An ultrasonic wave output device 2 shown in FIG. 2 includes a housing 50 instead of the housing 20, and a plurality of ultrasonic speakers 10 each having a pair of lead wires 14.

The housing 50 holds the plurality of ultrasonic speakers 10. The lead wires 14 is inserted into the space inside of the housing 50. FIG. 2 shows a rear view of the plurality of ultrasonic speakers 10, and the front side of the housing 50 in the drawing is a space not shown. In FIG. 2, description of the elements disposed in the front side rather than the printed circuit board 51 of the housing 50 is omitted.

In the space, the heat conductor 30 is disposed so as to cover the lead wires 14 of the plurality of ultrasonic speakers 10. The heat conductor 30 has a single elongated shape, and is folded so as to be disposed through the gap between the lead wires 14. In this configuration, the heat conductor 30 is disposed in contact with all the lead wires 14 and in contact with the housing 50.

Also in this case, substantially the same effect as the above (1a) can be obtained.

(2b) A plurality of functions of one element in the above embodiment may be implemented by a plurality of elements, or one function of one element may be implemented by a plurality of elements. Further, a plurality of functions of a plurality of elements may be implemented by one element, or one function implemented by a plurality of elements may be implemented by one element. A part of the configuration of the above embodiment may be omitted. At least a part of the configuration of the above embodiment may be added to or replaced with another configuration of the above embodiment. All modes included in the technical idea identified by the wording described in the claims correspond to embodiments of the present disclosure.

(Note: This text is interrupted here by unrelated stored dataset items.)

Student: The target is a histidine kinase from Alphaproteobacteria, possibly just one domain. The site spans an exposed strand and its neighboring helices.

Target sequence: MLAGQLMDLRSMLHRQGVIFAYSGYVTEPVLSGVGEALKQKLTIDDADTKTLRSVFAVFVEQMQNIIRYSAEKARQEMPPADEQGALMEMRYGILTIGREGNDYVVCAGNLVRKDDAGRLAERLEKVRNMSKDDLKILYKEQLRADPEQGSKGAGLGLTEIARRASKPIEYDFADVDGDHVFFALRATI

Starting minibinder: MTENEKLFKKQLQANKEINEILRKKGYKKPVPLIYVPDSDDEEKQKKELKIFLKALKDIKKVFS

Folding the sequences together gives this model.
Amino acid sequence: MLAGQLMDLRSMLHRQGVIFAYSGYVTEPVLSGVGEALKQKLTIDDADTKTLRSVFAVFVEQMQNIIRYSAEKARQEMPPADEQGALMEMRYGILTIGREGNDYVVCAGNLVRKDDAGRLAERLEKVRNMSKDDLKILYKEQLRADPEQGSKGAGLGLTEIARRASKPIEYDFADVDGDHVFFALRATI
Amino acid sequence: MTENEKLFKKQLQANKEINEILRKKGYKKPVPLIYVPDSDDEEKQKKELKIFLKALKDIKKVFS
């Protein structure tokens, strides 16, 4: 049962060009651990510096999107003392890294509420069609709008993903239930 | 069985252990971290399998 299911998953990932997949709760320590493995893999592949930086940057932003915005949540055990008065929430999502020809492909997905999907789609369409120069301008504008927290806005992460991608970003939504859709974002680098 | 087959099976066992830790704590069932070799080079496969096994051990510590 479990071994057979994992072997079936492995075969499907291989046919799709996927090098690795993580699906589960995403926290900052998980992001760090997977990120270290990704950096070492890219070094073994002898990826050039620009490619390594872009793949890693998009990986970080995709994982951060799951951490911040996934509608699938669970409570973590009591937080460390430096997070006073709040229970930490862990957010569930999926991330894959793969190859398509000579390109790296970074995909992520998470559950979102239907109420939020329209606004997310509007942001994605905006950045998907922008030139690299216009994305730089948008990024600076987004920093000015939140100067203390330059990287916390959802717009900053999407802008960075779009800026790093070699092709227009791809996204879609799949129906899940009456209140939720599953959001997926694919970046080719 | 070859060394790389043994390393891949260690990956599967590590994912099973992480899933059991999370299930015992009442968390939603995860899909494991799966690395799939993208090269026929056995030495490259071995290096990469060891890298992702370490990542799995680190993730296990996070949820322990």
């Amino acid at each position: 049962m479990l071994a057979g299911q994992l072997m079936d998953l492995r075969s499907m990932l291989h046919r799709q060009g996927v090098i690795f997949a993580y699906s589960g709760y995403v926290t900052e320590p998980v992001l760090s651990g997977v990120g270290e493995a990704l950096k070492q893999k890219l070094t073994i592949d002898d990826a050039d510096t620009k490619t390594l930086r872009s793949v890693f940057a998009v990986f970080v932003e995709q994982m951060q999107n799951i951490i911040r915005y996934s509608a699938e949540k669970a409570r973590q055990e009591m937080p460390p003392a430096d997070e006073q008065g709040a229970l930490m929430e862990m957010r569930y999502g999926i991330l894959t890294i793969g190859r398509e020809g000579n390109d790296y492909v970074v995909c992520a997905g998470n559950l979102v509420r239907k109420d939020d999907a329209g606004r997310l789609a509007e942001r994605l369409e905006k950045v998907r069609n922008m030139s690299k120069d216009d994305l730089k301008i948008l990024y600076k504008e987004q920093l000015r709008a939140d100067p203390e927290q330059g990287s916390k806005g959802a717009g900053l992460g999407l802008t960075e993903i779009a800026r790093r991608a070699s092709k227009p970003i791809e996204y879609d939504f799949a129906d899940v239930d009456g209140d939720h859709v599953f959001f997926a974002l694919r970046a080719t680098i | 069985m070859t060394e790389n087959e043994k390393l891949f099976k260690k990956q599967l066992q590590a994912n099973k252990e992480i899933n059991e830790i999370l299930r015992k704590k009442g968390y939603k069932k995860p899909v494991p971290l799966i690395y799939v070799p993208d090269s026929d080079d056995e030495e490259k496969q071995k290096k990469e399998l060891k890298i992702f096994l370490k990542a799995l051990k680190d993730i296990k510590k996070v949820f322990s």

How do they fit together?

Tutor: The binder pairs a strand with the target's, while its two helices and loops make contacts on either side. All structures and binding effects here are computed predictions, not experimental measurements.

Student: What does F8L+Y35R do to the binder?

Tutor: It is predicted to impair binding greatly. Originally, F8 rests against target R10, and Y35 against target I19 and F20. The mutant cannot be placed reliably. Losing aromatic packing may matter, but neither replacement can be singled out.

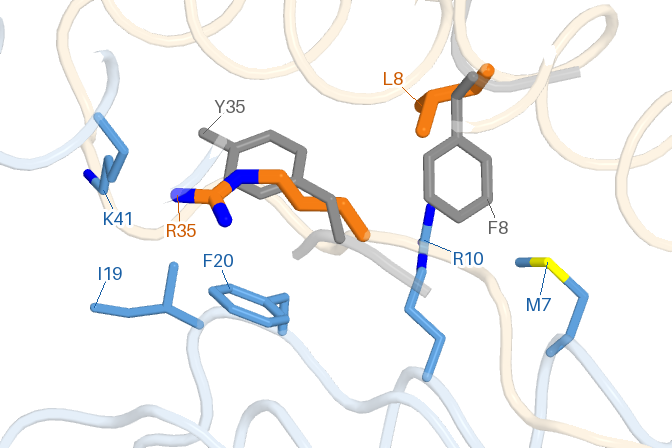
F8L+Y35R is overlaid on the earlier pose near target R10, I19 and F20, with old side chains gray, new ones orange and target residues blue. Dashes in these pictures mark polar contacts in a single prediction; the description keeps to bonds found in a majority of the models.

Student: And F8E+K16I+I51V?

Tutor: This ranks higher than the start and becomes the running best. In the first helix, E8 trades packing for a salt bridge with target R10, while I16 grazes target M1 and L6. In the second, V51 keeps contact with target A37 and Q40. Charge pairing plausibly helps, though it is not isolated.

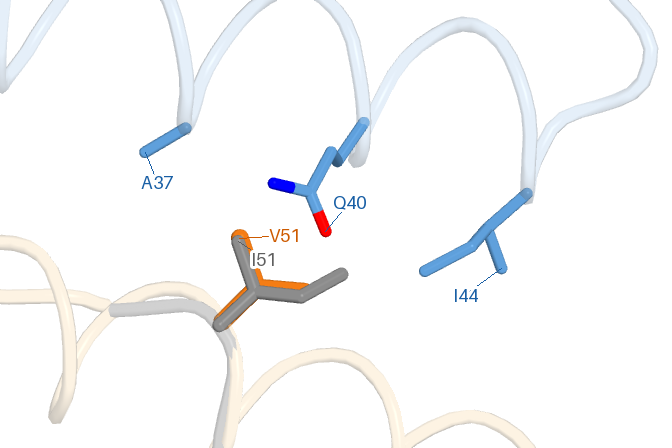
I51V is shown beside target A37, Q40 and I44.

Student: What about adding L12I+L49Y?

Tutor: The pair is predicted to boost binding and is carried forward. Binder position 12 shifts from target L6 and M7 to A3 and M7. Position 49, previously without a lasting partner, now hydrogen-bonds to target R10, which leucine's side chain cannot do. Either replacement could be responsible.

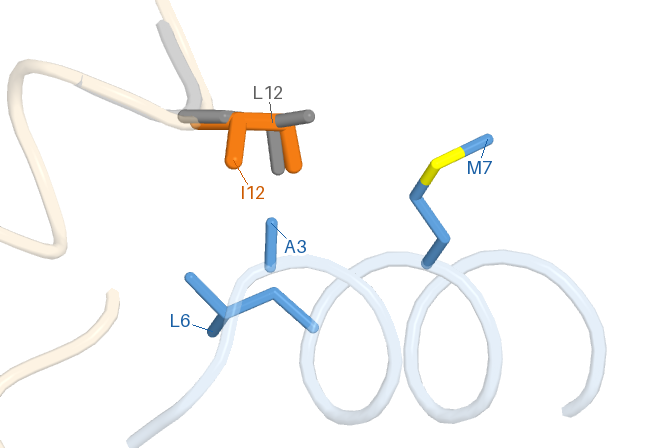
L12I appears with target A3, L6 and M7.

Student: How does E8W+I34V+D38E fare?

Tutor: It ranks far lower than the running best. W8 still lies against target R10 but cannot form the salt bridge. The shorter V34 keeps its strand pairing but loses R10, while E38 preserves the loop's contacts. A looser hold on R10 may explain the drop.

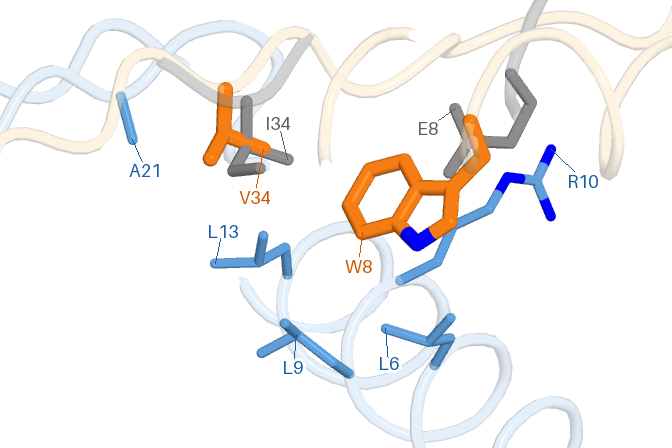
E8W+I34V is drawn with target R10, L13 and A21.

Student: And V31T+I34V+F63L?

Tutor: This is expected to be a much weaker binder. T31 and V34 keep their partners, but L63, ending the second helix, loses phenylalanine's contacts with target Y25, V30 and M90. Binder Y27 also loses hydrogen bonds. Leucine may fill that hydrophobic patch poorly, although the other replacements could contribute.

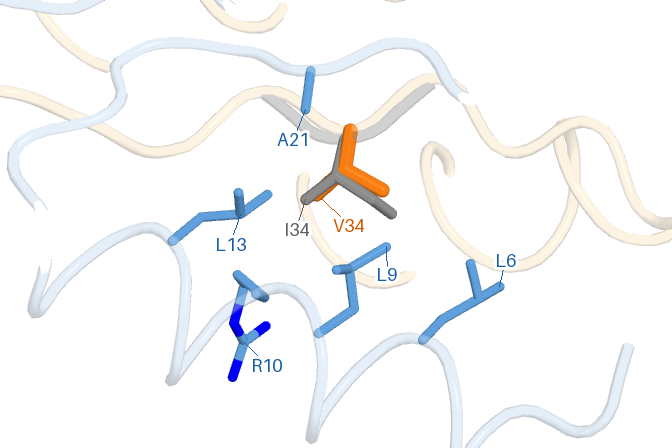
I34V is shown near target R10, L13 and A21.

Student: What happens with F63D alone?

(2c) In addition to the above described ultrasonic wave output devices 1, 2, the present disclosure can be implemented in various forms such as a system which includes the ultrasonic wave output device 1, 2 as a component.

3. Correspondence Relation Between the Configuration of the Present Embodiments and the Configuration of the Present Disclosure

The ultrasonic speaker 10 in the embodiment corresponds to an ultrasonic wave output portion in the present disclosure, and the housing 20, 50 in the embodiment correspond to a hold portion in the present disclosure. In addition, the heat radiation gel 31 in the embodiment corresponds to a heat medium in the present disclosure, and the gel enclosure 32 in the embodiment corresponds to an accommodation portion in the present disclosure.

Claims

1. An ultrasonic wave output device comprising: at least one ultrasonic wave output portion that includes at least one lead wire to which an input signal is input, and is configured to output an ultrasonic wave in response to the input signal;a hold portion that has a space inside, and holds the at least one ultrasonic wave output portion outside the space with the at least one lead wire inserted in the space; anda heat conductor that is in contact with an inner wall of the space and the at least one lead wire, and has a thermal conductivity higher than a thermal conductivity of air,whereinthe heat conductor further includes: a heat medium provided by a gel-like substance or a liquid substance having a thermal conductivity higher than the thermal conductivity of air; andan accommodation portion having a bag shape with a closed end, and disposed in the space of the hold portion in a state in which the heat medium is accommodated.

2. The ultrasonic wave output device according to claim 1, wherein the accommodation portion is constituted as an insulator.

3. The ultrasonic wave output device according to claim 1, wherein the heat medium is provided by a heat radiation gel.